Applications of PPI databases extend across biomedical research. In disease biology, altered interaction networks help explain cancer progression, neurodegeneration, and immune dysregulation. In drug discovery, network pharmacology approaches identify hub proteins or bottleneck nodes as therapeutic targets. In systems biology, PPI data enable pathway reconstruction and functional annotation of uncharacterized proteins. Comparative interactomics also allows evolutionary analysis of conserved interaction modules across species.

Limitations of PPI Databases

Despite their utility, PPI databases have limitations. False positives and false negatives remain significant challenges, particularly in high-throughput experiments. Data bias toward well-studied proteins leads to incomplete interactomes for less-characterized organisms.

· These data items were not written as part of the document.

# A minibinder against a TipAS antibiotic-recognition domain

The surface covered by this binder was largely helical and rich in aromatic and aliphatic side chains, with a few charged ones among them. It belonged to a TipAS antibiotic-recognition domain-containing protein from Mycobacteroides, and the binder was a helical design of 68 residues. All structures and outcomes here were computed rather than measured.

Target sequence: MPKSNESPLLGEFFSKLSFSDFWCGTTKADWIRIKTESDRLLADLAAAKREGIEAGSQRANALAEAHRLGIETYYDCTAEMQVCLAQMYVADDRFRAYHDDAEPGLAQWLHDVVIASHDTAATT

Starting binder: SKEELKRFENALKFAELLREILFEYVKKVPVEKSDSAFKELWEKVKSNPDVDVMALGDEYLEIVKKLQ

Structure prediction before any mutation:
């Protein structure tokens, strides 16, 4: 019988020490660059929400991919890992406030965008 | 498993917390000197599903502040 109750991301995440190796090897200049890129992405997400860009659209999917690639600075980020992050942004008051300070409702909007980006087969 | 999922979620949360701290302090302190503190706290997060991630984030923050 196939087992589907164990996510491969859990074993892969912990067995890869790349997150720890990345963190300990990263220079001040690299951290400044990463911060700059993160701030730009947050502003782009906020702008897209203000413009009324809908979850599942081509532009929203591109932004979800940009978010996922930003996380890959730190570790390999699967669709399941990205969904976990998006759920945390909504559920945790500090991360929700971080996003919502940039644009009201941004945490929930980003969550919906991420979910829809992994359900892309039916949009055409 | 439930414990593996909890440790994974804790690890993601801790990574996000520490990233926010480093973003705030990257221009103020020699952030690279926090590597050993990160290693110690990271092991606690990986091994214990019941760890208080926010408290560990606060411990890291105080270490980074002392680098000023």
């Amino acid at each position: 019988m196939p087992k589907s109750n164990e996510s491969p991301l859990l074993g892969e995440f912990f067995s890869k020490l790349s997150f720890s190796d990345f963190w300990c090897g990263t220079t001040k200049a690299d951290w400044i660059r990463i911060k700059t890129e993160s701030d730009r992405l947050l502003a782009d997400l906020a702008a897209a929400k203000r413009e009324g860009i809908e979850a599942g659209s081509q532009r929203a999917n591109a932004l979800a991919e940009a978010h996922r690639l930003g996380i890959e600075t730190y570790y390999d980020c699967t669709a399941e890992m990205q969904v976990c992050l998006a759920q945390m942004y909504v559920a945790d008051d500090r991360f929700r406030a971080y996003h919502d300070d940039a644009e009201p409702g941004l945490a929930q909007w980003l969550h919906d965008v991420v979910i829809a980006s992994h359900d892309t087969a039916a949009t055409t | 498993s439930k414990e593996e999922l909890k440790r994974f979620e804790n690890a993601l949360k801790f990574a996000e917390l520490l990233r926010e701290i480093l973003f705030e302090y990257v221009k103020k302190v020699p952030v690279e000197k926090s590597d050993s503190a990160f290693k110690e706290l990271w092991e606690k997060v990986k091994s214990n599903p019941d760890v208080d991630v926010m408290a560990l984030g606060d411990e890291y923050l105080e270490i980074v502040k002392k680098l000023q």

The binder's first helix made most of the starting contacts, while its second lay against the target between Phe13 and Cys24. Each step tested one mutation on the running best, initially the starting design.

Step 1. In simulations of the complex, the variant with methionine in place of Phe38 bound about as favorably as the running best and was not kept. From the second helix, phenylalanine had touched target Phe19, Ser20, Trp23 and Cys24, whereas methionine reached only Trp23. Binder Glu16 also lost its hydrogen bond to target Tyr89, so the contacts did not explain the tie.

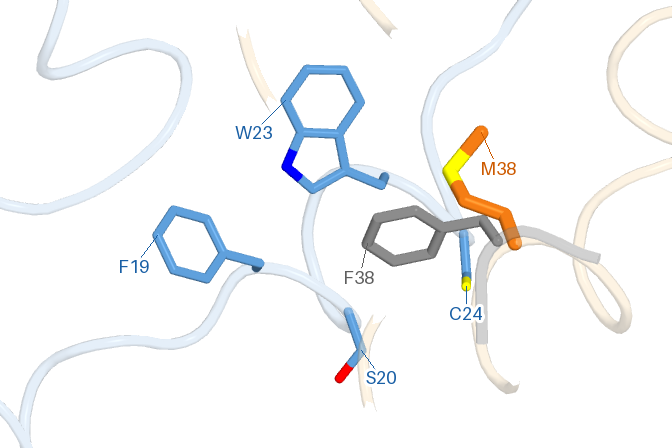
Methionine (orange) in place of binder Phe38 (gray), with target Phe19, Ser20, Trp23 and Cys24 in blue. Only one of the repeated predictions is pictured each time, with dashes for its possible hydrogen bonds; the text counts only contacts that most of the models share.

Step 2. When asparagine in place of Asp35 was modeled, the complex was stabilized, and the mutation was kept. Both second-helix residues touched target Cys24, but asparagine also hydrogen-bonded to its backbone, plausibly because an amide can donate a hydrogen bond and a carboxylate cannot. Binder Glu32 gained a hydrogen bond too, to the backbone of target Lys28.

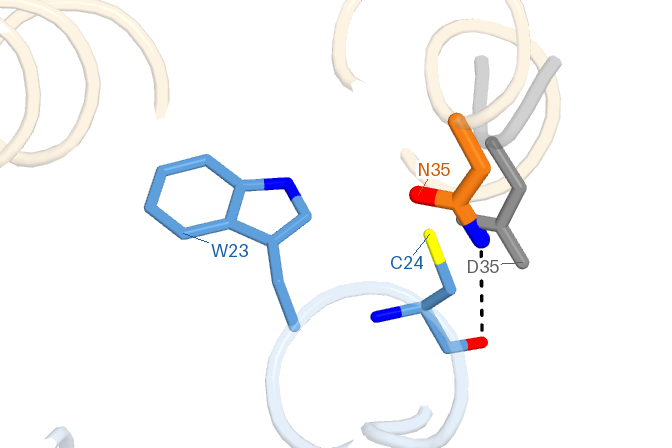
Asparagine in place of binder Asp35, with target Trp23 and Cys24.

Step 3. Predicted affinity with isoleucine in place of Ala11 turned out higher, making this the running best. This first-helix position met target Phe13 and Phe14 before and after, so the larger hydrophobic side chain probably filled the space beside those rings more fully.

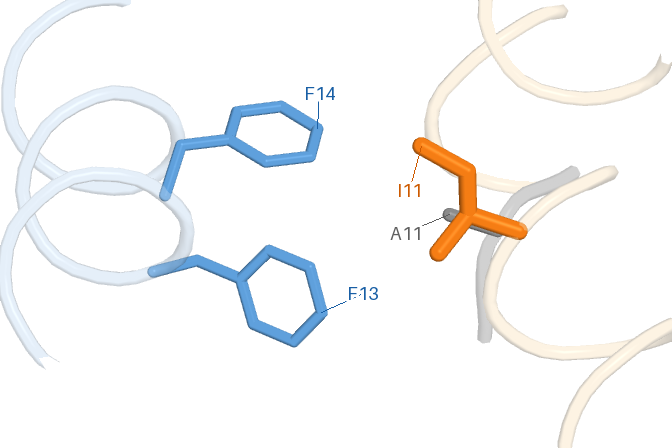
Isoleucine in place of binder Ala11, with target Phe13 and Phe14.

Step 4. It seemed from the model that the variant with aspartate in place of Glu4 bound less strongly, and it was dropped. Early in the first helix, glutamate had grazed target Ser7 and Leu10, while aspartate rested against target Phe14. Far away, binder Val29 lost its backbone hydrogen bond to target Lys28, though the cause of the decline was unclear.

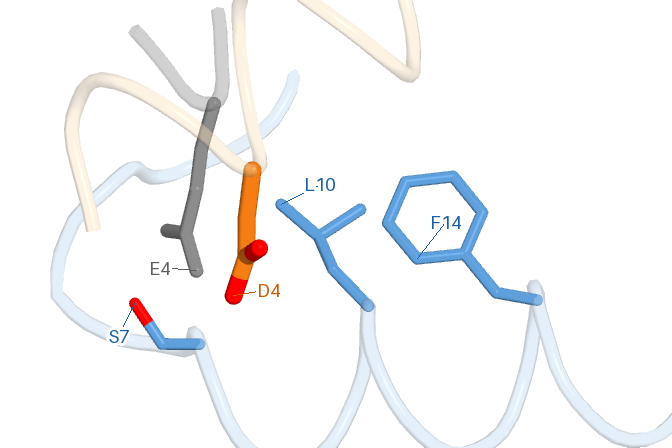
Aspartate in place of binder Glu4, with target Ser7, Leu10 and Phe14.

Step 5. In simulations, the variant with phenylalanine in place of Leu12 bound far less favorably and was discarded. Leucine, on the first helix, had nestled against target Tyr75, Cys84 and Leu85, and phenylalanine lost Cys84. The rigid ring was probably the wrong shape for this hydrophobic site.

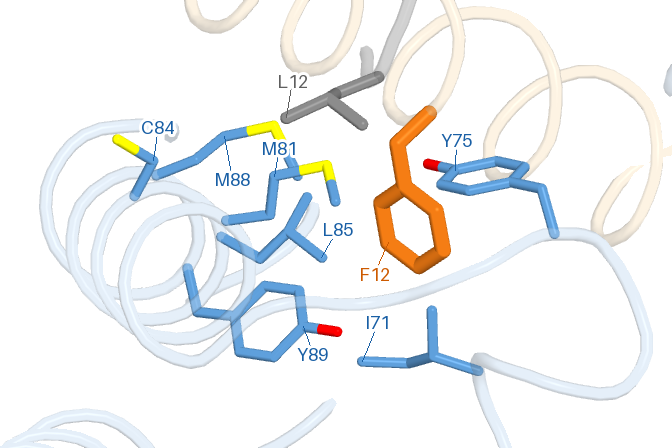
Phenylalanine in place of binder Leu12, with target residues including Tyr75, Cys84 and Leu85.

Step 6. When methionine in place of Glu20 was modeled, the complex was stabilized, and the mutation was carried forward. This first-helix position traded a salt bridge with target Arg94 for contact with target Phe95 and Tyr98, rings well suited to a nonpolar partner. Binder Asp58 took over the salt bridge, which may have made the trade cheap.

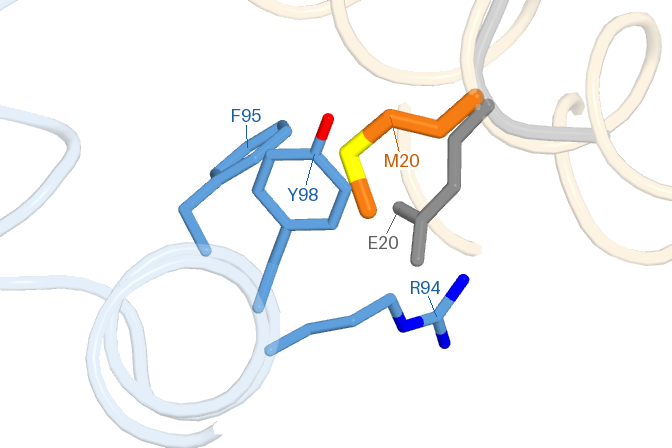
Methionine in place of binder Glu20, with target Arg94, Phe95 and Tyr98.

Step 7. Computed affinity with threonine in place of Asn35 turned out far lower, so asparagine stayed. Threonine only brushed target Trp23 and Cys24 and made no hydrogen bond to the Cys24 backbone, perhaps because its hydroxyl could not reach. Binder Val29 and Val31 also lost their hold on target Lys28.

Species-specific interactions may not extrapolate across taxa. Furthermore, static network representations often fail to capture temporal dynamics, post-translational modifications, or context-dependent interactions occurring under specific cellular conditions.

PPI databases form the backbone of modern proteomics and systems biology research. Primary databases such as IntAct, DIP, BioGRID, MINT, and HPRD emphasize experimentally validated data, whereas STRING integrates both experimental and predicted interactions. Analytical tools such as Cytoscape, GeneMANIA, and ClusPro facilitate visualization, functional prediction, and structural modeling. Understanding database classification, experimental methods, confidence scoring, hub proteins, and network properties is essential for examination preparation as well as for advanced research applications.